Apesar das reclamações de intromissão do Judiciário, levantamento feito por VEJA mostra que recorrer ao Supremo virou carta marcada do jogo político

Por Bruno Caniato, Adriana Ferraz Atualizado em 4 jun 2024, 09h26 - Publicado em 20 jan 2024, 08h00

A definição de um marco temporal para a demarcação de terras indígenas foi, talvez, o maior cabo de guerra institucional travado no ano passado. Depois de o STF reconhecer que a tese era inconstitucional, o Congresso aprovou um projeto de lei na direção contrária. O governo Lula vetou então o PL, que foi derrubado por 321 deputados e 53 senadores. Assim que o presidente do Congresso, senador Rodrigo Pacheco (PSD-MG), promulgou a lei, no fim de dezembro, cinco partidos governistas (PT, PSOL, Rede, PV e PCdoB) foram ao Supremo para pedir que ela fosse derrubada. Do outro lado, PL, PP e Republicanos entraram com uma ação para pedir o contrário: que a Corte garantisse o que foi decidido pelo Parlamento. Ou seja, por enquanto, vale a posição do Legislativo sobre o tema, mas tudo pode mudar após nova apreciação do STF.

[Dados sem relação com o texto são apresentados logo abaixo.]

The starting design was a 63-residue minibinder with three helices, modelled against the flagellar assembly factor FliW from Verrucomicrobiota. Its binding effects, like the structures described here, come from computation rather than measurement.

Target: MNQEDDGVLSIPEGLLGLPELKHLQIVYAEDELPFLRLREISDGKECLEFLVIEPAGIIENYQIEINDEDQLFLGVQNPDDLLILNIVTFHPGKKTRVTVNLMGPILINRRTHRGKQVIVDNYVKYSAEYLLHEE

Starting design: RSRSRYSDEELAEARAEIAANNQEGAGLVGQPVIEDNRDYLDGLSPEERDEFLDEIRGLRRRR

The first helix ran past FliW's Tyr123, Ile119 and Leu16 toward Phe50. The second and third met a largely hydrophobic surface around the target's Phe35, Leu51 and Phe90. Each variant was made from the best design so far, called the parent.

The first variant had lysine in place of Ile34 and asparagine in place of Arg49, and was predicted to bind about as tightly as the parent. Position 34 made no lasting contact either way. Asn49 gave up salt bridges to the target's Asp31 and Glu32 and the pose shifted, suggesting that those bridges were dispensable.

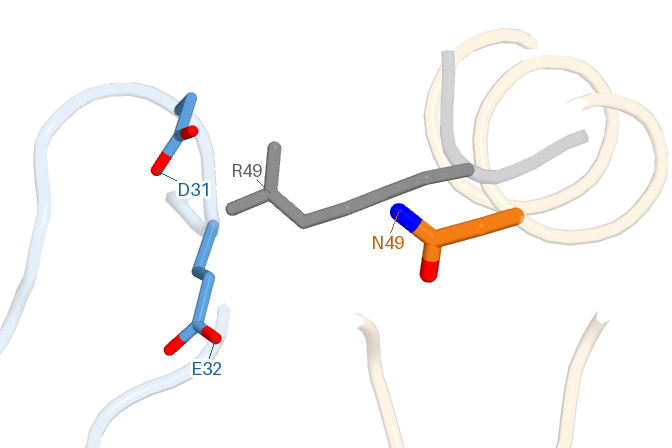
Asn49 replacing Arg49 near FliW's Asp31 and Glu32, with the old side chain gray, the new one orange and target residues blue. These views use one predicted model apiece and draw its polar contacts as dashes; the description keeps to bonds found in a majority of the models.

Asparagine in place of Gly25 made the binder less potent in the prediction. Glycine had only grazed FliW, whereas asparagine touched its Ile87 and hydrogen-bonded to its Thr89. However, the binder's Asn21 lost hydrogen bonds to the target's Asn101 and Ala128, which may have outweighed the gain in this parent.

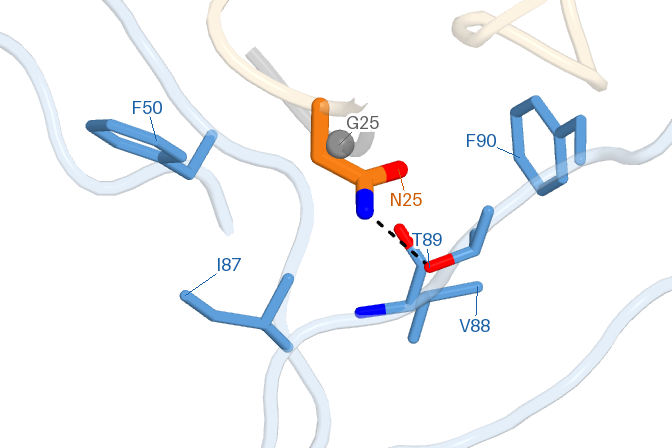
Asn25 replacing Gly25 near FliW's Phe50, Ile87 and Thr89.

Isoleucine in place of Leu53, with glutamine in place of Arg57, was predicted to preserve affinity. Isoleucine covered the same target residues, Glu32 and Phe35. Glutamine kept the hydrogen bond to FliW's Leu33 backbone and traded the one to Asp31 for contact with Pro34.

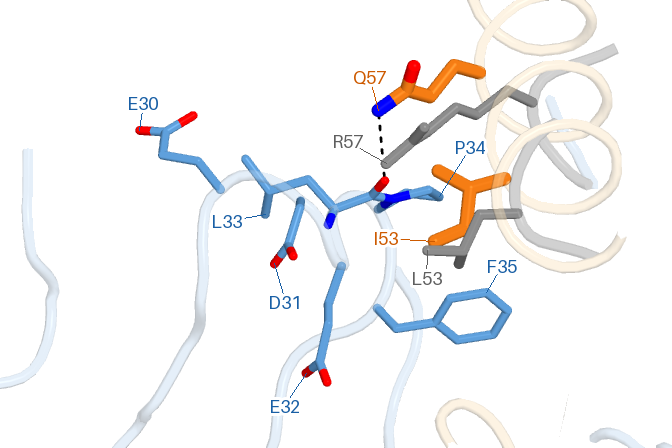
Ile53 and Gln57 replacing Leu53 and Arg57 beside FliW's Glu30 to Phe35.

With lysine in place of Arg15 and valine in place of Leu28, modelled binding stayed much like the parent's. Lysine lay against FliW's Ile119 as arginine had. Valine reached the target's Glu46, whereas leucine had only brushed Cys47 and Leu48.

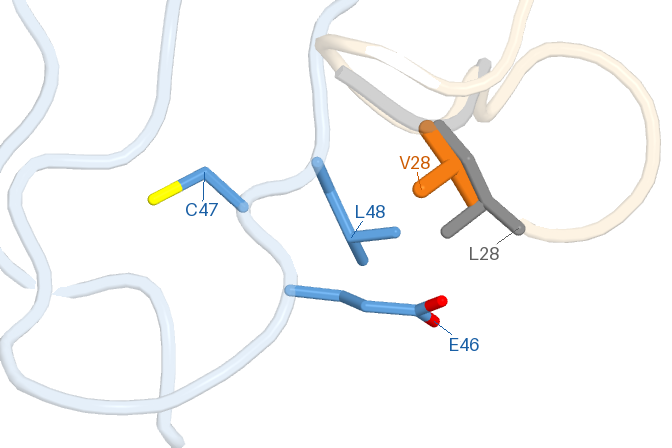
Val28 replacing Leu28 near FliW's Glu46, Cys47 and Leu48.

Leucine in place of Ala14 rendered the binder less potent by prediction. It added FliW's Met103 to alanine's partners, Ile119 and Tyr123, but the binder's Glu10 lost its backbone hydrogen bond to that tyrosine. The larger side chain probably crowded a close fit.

Embora o imbróglio em torno do marco temporal seja bastante ilustrativo, está longe de ser um caso isolado. Levantamento feito por VEJA mostra que recorrer ao STF virou carta marcada do jogo político — desde 2018, os partidos moveram nada menos que 807 ações de inconstitucionalidade para contestar leis aprovadas em plenário, anular decisões do Executivo e do Legislativo ou forçar governantes a agir em casos em que se acreditava estar havendo omissão. Segundo o Supremo, mais de 75% desses processos foram protocolados por partidos de esquerda após terem sido derrotados no Congresso ou terem pedidos negados pela União. Os campeões são PDT, PSB, Rede, PT e PSOL, todos eles da base do governo (veja o quadro).

arte STF

As circunstâncias que motivaram as ações variam. Há muitas solicitações feitas durante a pandemia para obrigar o governo de Jair Bolsonaro a comprar vacinas. Outras ações exigem o uso de câmeras corporais pelas Polícias Militares, o que enfrenta resistência da parte de alguns estados. Há também tentativas de fazer com que o STF imponha uma nova regra legal, que deveria ser discutida no Congresso, como uma ação do PDT que pretende obrigar operadoras de TV por assinatura a incorporar canais abertos em seus catálogos. Embora a esmagadora maioria dos pedidos venha de legendas de esquerda, é possível observar que a recorrência ao Judiciário tende a ser um artifício de quem é oposição — o Novo, por exemplo, protocolou doze processos na Corte desde o início do terceiro mandato de Lula (o que faz dele o campeão na atual gestão), mais do que as oito movidas pelo partido durante os quatro anos da gestão Bolsonaro.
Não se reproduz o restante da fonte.